(Task statement)
Please go through the records below and return every line holding the word "overlaid".
────────────────────
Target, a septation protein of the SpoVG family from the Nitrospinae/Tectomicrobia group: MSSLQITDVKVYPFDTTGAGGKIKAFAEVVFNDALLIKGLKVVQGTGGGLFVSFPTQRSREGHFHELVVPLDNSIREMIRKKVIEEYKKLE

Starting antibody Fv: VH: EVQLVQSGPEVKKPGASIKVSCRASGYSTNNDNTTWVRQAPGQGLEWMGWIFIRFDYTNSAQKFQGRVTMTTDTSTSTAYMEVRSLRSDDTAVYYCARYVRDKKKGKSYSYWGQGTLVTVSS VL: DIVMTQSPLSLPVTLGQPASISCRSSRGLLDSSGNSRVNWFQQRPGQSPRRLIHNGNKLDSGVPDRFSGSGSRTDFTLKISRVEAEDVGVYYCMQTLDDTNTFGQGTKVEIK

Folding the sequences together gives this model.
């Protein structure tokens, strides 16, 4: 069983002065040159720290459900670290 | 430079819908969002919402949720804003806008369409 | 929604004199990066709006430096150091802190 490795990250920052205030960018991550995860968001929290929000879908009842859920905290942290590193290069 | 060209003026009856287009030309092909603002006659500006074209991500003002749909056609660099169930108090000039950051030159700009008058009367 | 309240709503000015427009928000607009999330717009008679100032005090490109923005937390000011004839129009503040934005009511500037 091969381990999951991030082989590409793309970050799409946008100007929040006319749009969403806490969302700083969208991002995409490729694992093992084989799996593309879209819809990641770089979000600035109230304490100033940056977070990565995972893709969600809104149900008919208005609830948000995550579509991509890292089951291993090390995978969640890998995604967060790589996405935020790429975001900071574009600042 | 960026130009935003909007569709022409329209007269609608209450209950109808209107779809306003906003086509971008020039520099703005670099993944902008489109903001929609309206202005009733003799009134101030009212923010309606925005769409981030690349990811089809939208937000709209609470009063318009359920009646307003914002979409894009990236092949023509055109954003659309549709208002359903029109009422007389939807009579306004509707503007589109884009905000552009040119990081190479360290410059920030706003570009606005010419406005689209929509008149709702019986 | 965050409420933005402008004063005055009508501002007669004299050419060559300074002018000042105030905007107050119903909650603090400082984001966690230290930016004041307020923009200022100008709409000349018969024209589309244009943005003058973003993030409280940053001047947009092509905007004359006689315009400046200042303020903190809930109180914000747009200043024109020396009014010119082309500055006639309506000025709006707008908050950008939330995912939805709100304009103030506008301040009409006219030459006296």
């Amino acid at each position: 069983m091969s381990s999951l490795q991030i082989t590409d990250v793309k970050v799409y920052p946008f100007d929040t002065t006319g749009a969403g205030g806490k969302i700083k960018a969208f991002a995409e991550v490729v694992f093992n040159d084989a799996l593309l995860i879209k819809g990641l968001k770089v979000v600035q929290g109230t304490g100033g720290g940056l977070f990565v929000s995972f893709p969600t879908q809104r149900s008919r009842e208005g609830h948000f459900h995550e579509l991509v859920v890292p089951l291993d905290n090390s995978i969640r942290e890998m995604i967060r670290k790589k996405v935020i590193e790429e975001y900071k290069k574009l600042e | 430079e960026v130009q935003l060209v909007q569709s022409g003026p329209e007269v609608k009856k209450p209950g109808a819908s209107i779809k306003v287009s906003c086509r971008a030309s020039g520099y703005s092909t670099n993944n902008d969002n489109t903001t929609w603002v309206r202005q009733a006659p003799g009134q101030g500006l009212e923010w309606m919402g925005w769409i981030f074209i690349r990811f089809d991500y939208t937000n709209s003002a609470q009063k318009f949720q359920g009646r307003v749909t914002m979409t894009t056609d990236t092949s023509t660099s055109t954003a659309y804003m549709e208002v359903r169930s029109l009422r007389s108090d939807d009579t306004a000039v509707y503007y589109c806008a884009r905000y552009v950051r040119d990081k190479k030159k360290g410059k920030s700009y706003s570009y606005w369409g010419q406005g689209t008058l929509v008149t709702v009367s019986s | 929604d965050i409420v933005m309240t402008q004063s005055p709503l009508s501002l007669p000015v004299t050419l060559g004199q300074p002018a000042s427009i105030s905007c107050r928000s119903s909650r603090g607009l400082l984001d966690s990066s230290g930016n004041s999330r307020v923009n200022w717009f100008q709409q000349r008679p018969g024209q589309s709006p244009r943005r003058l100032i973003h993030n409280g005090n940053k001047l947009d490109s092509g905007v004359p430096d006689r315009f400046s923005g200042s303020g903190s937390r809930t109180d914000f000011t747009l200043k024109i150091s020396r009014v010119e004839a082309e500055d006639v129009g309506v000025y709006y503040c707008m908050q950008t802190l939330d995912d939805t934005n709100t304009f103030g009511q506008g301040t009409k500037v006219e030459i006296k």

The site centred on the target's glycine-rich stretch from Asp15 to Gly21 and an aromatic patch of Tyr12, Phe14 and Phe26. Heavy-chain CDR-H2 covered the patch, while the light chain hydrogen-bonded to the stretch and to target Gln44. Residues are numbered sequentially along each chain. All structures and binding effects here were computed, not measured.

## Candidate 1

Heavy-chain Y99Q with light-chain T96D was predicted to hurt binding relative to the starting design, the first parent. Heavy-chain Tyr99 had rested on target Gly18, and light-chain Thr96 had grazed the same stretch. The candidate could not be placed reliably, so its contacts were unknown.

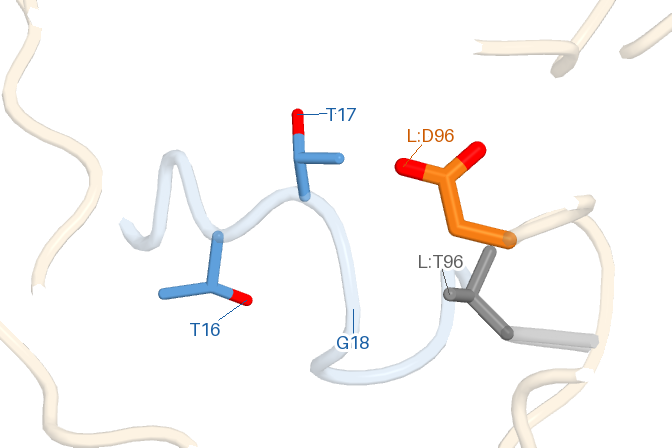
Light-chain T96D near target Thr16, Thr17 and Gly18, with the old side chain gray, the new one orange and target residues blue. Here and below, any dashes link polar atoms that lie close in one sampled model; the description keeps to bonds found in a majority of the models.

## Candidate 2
────────────────────
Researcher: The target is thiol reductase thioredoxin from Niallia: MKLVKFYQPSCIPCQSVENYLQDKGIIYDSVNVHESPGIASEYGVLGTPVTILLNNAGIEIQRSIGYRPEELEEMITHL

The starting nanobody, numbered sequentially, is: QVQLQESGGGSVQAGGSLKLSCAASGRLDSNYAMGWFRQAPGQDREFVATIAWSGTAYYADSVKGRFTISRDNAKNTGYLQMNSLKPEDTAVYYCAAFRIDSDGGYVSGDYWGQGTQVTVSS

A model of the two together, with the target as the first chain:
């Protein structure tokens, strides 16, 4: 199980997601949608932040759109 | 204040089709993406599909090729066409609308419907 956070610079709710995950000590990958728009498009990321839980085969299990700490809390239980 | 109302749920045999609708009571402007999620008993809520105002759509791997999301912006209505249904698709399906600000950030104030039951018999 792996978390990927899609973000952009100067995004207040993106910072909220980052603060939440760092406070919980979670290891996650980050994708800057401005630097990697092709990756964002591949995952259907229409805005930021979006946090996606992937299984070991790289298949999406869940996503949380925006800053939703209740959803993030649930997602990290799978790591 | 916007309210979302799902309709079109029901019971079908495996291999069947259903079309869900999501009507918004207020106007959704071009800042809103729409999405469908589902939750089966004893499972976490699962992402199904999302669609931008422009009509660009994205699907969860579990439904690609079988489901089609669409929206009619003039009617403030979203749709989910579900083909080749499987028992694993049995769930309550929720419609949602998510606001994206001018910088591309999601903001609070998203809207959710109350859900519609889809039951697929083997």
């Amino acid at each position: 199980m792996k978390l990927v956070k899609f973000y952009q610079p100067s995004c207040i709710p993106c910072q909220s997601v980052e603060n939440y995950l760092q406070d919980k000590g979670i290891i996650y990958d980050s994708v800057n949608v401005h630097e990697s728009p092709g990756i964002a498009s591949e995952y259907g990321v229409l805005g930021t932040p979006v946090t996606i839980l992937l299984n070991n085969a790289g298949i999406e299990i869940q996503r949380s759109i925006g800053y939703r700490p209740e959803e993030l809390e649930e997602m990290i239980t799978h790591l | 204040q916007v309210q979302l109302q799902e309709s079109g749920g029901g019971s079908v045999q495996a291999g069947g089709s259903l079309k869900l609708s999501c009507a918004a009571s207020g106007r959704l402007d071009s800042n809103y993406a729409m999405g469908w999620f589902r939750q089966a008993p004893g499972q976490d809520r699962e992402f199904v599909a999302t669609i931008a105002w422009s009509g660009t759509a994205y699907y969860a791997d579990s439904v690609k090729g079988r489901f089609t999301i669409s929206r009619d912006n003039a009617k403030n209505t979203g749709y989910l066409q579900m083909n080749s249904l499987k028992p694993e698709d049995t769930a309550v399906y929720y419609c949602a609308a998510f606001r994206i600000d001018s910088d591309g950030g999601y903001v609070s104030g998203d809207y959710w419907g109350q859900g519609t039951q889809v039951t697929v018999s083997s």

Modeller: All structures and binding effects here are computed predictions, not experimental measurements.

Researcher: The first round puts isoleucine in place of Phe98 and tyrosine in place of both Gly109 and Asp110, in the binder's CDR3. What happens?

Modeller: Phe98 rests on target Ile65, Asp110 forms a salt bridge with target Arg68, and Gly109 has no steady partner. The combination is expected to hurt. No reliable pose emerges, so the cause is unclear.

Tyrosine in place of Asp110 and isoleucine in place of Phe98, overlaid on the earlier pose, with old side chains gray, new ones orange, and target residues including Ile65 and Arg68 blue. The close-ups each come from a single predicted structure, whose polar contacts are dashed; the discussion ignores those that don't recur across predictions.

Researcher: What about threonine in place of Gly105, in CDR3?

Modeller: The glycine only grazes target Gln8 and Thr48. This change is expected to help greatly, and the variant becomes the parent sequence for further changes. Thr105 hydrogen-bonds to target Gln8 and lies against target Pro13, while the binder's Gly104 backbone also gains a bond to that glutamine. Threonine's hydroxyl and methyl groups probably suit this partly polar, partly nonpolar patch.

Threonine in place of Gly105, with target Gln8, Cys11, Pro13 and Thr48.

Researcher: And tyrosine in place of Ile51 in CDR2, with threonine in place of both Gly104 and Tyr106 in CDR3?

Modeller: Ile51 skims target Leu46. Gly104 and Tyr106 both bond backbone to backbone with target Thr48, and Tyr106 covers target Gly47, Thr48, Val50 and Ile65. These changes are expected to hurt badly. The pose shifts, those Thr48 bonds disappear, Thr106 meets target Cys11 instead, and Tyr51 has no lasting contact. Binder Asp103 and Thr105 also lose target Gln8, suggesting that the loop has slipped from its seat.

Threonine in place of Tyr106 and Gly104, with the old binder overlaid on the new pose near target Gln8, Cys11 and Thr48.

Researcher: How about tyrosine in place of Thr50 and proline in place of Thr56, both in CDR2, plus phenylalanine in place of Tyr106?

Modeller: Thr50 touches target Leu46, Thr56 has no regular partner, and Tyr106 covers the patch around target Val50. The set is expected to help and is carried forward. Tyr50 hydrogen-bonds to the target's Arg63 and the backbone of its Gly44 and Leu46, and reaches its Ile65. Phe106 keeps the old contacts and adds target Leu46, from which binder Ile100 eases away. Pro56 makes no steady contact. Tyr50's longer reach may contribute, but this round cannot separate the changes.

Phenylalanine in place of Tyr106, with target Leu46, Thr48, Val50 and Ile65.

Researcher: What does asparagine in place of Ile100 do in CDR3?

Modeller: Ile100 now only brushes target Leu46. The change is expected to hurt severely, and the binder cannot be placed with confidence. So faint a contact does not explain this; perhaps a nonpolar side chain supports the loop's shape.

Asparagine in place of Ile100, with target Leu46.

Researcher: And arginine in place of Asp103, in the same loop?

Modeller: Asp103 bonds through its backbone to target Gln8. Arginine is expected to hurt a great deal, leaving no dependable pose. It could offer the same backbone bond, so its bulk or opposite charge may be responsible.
────────────────────
(Result)
Tyrosine in place of Asp110 and isoleucine in place of Phe98, overlaid on the earlier pose, with old side chains gray, new ones orange, and target residues including Ile65 and Arg68 blue. The close-ups each come from a single predicted structure, whose polar contacts are dashed; the discussion ignores those that don't recur across predictions.
Threonine in place of Tyr106 and Gly104, with the old binder overlaid on the new pose near target Gln8, Cys11 and Thr48.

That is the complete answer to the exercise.